Stored items:
===
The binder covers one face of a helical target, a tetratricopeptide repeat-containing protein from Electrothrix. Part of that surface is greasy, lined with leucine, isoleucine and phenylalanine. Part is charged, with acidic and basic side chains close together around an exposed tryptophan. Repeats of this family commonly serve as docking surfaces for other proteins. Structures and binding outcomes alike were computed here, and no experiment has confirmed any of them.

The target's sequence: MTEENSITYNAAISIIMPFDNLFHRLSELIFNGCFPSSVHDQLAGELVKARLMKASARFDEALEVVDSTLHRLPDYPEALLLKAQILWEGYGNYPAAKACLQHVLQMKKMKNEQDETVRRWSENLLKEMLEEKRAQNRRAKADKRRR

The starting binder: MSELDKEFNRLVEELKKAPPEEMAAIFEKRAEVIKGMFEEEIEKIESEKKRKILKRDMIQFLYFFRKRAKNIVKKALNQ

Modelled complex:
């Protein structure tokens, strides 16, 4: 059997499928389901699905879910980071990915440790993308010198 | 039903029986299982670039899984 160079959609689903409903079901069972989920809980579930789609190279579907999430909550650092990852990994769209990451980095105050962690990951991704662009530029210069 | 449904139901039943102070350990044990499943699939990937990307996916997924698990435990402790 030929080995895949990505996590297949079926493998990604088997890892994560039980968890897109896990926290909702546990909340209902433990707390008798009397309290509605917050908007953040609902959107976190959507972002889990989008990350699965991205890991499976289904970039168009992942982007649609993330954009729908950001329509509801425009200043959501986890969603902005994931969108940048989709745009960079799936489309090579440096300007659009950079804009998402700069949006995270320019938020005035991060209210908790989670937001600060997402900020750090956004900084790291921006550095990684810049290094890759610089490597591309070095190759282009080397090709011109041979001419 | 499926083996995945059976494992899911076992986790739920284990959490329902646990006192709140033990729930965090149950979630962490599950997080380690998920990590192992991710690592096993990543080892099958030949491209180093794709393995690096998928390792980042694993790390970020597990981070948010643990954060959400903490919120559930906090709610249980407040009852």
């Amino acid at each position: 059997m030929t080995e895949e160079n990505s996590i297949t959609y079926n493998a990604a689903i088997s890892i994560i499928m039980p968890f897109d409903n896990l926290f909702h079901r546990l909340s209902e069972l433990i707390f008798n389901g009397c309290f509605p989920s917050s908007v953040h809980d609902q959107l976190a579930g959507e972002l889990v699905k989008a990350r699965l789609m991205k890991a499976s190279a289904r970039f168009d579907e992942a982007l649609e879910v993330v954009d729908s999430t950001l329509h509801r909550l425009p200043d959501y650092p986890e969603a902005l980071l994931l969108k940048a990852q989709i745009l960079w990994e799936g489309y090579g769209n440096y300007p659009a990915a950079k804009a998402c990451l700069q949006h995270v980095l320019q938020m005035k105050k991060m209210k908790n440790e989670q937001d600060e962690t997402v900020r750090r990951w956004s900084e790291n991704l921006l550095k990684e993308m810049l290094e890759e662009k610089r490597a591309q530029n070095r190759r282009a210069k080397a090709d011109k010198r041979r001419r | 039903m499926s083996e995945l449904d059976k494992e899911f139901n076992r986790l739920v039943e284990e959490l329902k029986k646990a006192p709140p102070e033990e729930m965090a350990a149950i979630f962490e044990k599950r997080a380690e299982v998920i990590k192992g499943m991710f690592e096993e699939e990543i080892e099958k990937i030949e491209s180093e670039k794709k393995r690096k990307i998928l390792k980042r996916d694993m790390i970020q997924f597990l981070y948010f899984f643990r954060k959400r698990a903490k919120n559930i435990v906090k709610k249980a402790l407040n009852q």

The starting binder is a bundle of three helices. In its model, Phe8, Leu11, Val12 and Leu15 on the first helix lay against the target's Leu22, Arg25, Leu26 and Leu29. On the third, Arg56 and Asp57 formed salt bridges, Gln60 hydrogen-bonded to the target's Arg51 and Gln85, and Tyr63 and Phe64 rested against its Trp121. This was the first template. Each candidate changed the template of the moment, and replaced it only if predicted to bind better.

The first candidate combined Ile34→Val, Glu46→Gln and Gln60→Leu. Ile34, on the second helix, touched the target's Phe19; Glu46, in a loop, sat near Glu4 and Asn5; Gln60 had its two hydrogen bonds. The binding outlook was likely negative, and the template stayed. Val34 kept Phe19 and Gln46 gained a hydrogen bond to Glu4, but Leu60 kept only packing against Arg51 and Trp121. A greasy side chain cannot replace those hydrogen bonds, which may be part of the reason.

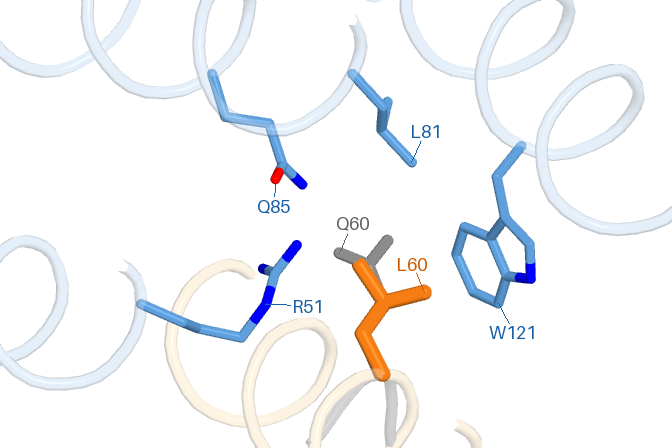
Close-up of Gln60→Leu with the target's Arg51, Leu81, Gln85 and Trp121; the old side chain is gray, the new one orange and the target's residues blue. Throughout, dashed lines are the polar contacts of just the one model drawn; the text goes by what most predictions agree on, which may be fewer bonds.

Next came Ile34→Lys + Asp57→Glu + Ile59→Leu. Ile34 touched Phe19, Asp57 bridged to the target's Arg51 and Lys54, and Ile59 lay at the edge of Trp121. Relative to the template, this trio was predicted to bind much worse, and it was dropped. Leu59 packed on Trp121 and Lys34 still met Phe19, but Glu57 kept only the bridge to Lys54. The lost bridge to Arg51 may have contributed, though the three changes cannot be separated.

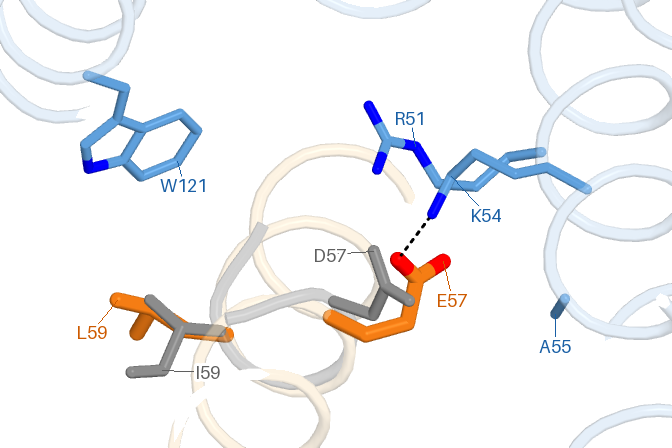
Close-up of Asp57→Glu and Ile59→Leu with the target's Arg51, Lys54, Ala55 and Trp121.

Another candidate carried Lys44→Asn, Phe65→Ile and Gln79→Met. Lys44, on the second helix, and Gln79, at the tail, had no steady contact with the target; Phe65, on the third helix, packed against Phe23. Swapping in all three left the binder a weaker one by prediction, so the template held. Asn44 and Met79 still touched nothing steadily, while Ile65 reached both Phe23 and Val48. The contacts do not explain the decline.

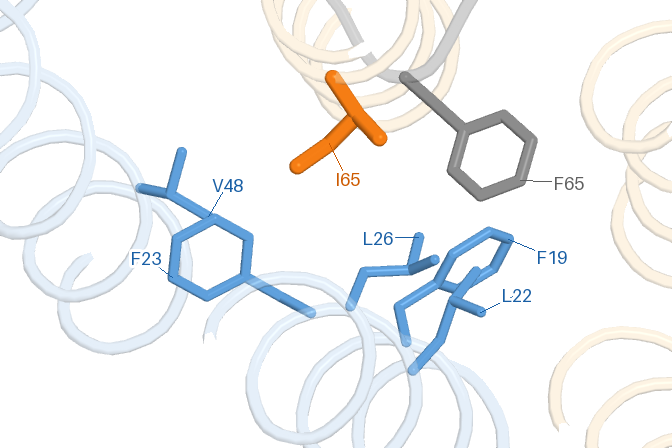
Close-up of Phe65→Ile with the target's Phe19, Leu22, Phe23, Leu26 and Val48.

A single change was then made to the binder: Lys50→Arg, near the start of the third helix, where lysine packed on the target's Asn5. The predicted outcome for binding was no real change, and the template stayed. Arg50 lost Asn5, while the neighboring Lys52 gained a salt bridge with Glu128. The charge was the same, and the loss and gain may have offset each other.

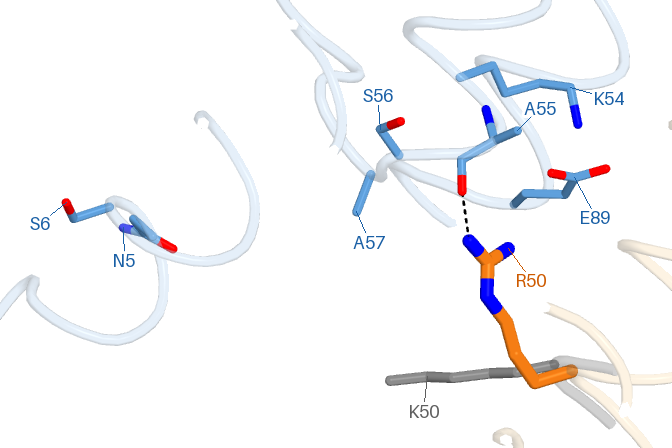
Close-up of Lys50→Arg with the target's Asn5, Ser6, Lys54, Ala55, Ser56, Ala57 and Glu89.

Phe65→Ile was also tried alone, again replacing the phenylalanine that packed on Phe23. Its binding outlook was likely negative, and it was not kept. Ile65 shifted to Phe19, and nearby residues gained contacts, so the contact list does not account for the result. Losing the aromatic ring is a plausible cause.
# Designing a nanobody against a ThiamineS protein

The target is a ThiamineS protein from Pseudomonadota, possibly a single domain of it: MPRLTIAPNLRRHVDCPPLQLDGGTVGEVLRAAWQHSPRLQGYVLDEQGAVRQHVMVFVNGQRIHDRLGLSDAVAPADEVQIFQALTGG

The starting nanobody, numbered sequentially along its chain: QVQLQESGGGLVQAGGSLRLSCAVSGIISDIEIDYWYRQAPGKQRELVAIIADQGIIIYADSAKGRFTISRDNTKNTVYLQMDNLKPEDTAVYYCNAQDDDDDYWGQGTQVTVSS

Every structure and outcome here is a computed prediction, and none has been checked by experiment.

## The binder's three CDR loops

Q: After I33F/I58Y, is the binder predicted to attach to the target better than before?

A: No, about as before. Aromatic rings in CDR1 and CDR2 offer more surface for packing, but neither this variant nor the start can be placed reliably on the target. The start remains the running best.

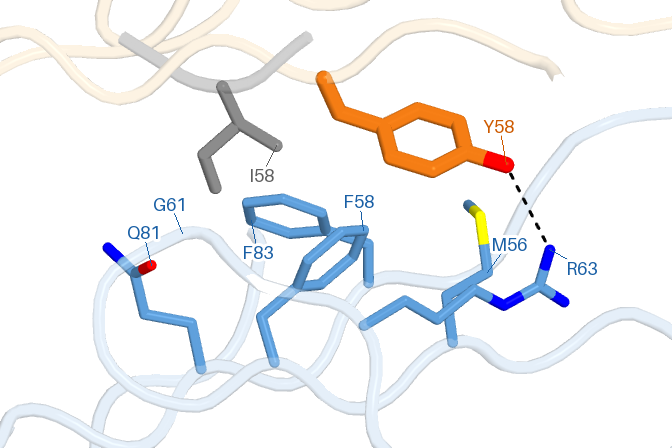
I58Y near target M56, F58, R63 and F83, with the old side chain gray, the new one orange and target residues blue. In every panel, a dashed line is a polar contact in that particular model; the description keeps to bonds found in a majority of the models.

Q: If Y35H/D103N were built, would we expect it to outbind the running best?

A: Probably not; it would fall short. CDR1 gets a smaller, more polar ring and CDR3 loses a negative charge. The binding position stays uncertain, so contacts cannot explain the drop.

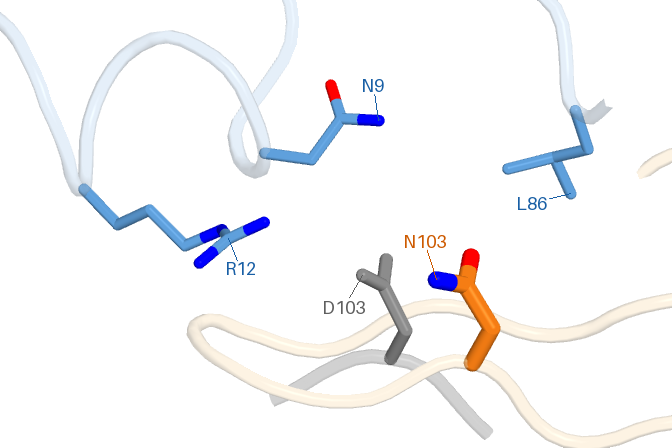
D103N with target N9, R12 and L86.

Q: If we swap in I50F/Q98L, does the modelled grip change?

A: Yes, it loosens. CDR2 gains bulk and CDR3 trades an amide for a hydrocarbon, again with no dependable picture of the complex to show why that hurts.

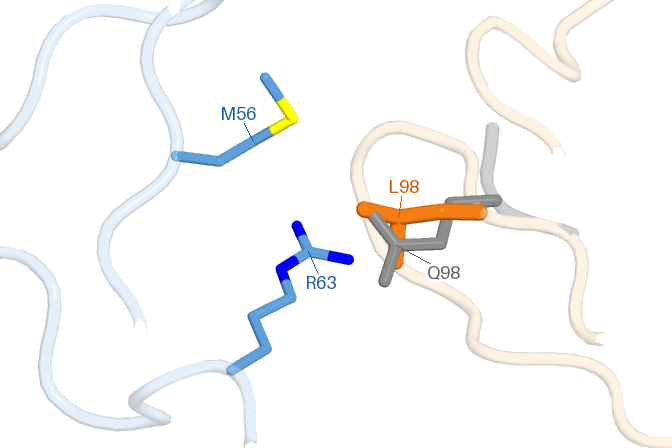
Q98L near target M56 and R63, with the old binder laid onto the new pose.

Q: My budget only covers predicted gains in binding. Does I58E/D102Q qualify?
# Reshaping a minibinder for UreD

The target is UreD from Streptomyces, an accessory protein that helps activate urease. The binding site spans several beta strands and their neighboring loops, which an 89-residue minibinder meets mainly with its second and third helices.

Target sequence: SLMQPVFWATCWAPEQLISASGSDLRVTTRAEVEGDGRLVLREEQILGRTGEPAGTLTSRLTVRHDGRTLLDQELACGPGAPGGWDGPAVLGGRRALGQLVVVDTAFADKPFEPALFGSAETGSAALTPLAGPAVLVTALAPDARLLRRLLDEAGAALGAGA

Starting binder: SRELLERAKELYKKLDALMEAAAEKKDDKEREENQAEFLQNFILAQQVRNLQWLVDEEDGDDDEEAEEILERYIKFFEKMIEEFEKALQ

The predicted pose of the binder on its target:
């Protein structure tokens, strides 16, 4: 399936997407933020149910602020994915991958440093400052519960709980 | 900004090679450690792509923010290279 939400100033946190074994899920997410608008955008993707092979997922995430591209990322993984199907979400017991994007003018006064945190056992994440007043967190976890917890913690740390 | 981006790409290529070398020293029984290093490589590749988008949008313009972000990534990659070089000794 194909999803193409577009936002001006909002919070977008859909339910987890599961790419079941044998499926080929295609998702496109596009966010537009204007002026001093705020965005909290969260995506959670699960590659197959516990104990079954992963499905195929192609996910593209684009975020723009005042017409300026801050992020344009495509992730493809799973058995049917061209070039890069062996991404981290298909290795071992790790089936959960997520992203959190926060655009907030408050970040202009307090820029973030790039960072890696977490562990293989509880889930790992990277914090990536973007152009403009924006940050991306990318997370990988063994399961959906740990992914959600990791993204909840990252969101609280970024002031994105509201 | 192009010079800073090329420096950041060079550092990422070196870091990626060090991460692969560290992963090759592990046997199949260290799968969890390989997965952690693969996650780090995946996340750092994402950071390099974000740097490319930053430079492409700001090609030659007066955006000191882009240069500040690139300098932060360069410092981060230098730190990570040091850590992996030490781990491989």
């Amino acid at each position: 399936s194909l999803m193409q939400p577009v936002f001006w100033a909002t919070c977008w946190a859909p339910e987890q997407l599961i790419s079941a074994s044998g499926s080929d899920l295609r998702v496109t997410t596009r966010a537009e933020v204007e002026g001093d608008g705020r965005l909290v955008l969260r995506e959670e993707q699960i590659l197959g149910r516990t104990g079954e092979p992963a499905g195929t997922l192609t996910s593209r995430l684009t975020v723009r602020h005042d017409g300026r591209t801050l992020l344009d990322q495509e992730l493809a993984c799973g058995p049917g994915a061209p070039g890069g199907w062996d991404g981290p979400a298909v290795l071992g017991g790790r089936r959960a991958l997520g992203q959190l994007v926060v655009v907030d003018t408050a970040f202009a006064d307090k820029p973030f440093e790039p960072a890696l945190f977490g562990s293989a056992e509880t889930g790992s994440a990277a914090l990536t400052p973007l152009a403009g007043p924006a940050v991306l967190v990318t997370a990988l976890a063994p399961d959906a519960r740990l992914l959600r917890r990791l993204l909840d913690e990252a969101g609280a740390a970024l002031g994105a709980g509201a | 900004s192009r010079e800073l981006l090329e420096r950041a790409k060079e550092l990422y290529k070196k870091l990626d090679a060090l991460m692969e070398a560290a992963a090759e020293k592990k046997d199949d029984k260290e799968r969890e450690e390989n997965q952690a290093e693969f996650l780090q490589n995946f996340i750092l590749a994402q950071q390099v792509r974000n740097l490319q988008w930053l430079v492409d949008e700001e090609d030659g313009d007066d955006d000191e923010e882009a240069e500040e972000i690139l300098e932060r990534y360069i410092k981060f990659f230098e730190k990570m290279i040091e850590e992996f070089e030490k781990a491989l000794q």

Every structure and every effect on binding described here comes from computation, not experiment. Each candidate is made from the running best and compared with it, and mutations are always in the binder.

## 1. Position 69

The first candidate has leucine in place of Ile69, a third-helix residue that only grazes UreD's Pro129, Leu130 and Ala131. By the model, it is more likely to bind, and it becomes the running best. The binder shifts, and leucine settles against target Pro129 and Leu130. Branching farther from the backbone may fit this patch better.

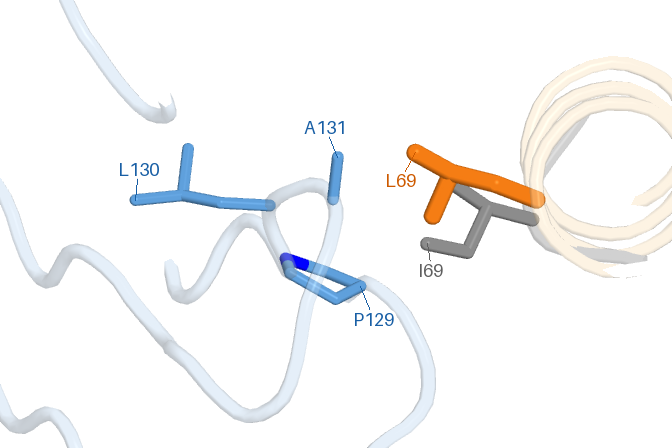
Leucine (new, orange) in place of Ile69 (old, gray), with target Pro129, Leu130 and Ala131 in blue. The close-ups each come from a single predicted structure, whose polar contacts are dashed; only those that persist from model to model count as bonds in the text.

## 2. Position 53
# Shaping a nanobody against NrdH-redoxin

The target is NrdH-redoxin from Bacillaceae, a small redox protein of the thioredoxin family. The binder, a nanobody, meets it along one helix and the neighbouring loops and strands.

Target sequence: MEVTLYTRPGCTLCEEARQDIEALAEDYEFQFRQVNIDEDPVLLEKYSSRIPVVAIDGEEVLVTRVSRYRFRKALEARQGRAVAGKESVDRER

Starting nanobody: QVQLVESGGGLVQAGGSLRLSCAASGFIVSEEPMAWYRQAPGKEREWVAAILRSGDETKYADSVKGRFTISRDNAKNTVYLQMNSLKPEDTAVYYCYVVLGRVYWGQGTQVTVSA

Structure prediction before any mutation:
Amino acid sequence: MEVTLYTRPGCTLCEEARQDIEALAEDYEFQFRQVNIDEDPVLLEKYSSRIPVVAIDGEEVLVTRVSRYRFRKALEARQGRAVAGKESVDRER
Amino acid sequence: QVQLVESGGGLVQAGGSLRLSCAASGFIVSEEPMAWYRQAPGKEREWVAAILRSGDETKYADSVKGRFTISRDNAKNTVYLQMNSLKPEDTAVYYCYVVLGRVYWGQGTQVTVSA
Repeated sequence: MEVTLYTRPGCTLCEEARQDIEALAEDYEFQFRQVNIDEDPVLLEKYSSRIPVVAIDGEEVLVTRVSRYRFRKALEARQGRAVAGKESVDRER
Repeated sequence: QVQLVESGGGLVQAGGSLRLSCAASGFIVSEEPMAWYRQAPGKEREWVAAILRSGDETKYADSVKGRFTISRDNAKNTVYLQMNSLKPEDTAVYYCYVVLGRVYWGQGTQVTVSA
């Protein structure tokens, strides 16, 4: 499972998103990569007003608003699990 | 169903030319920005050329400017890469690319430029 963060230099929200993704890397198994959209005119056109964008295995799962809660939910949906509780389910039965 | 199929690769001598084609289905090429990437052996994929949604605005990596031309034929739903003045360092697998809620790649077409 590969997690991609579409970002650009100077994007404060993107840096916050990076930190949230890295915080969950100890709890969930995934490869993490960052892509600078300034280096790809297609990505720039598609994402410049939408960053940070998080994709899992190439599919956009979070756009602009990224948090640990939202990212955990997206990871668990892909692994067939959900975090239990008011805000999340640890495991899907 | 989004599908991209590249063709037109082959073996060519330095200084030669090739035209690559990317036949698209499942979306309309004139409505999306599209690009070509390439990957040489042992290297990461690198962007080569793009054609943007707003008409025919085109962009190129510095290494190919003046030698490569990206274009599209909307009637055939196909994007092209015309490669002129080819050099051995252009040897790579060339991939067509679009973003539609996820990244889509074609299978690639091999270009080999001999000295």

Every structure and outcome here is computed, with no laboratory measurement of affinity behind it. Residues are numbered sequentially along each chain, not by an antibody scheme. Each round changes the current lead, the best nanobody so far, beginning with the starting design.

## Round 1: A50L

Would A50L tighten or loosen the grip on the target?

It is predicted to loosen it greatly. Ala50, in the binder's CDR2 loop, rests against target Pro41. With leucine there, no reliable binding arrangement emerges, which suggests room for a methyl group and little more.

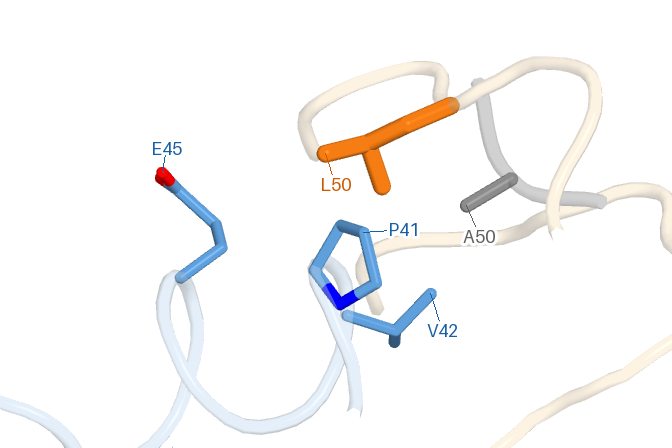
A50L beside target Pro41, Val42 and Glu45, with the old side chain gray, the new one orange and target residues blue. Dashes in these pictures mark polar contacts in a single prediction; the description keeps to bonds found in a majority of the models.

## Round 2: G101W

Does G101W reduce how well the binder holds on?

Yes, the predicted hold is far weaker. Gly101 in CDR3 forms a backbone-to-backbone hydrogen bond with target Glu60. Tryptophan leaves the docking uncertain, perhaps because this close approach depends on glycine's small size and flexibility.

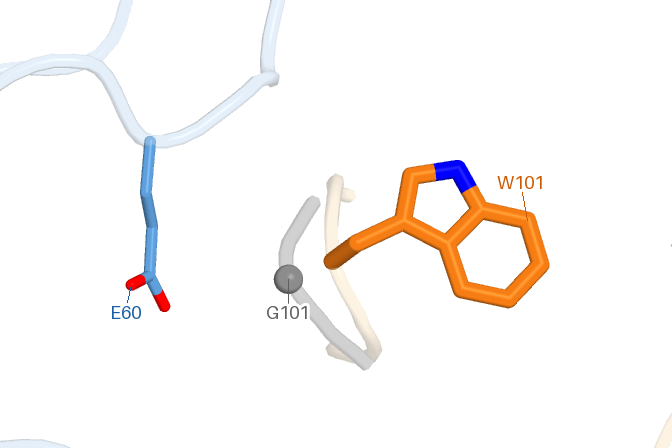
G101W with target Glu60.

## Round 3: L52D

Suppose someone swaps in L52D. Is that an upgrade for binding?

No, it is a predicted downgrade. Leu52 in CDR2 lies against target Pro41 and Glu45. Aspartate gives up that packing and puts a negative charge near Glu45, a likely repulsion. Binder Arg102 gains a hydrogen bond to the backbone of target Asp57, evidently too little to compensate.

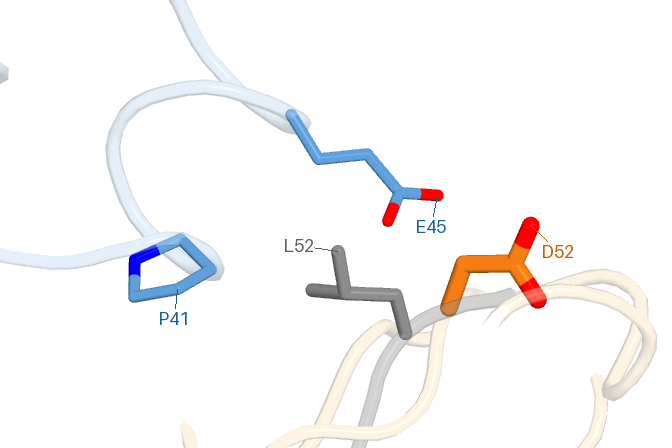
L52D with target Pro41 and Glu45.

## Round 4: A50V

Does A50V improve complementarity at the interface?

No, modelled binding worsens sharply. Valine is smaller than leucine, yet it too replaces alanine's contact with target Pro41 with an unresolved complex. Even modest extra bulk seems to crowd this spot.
===
The result should be an exact copy of only the lines above from the one that holds "Next came Ile34→Lys" through the one that holds "Close-up of Asp57→Glu", both ends included, without pictures.

Next came Ile34→Lys + Asp57→Glu + Ile59→Leu. Ile34 touched Phe19, Asp57 bridged to the target's Arg51 and Lys54, and Ile59 lay at the edge of Trp121. Relative to the template, this trio was predicted to bind much worse, and it was dropped. Leu59 packed on Trp121 and Lys34 still met Phe19, but Glu57 kept only the bridge to Lys54. The lost bridge to Arg51 may have contributed, though the three changes cannot be separated.

Close-up of Asp57→Glu and Ile59→Leu with the target's Arg51, Lys54, Ala55 and Trp121.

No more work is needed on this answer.